#### Task to carry out
Among the entries that follow, some lines contain the word "more". Show all of them.

Stored items from a collection
————
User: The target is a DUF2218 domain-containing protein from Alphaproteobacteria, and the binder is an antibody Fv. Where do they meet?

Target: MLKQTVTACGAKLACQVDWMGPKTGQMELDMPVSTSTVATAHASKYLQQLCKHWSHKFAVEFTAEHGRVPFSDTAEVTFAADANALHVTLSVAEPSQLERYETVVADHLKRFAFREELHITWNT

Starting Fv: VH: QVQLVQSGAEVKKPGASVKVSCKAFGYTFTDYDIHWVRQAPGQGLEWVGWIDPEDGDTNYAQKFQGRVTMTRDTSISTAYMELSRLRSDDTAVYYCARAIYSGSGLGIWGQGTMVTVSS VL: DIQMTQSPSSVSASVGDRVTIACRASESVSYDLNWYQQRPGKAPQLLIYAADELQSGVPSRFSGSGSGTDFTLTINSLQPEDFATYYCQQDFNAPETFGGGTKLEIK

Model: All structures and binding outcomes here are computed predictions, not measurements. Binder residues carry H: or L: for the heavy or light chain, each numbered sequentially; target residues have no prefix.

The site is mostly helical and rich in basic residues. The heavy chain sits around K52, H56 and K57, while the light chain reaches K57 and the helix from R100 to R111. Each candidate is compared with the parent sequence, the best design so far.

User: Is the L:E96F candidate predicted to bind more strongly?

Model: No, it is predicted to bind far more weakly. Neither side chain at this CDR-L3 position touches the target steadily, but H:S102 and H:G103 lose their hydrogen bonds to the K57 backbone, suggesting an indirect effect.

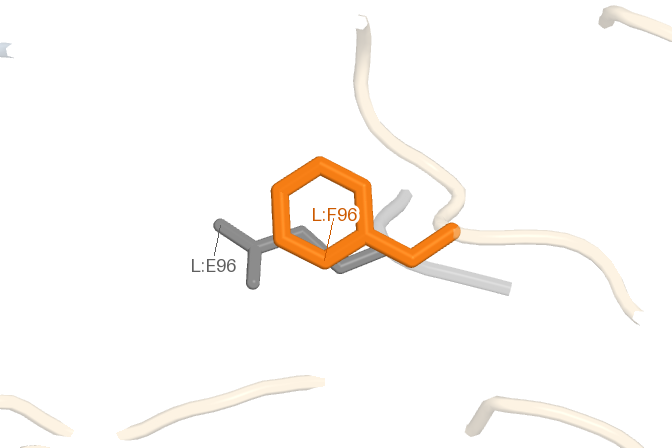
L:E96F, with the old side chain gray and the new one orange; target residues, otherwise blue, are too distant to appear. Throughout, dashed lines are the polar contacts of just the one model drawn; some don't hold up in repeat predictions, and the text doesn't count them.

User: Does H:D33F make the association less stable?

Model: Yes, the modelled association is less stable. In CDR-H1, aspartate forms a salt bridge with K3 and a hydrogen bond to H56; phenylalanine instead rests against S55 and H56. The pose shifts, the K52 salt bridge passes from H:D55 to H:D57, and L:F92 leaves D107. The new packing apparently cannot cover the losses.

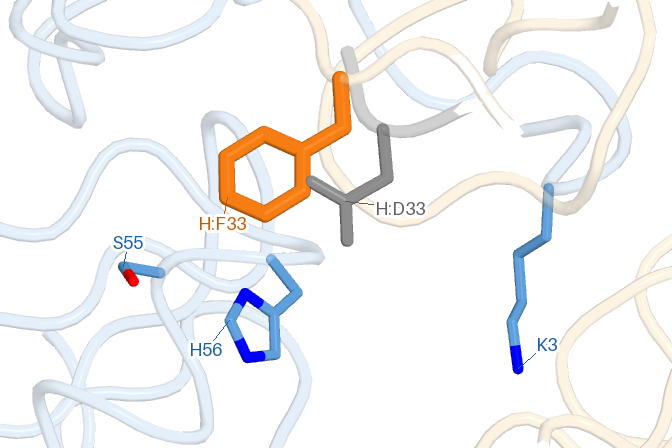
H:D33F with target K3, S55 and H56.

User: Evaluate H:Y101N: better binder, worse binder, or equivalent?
————
#### Response
User: Is the L:E96F candidate predicted to bind more strongly?
Model: No, it is predicted to bind far more weakly. Neither side chain at this CDR-L3 position touches the target steadily, but H:S102 and H:G103 lose their hydrogen bonds to the K57 backbone, suggesting an indirect effect.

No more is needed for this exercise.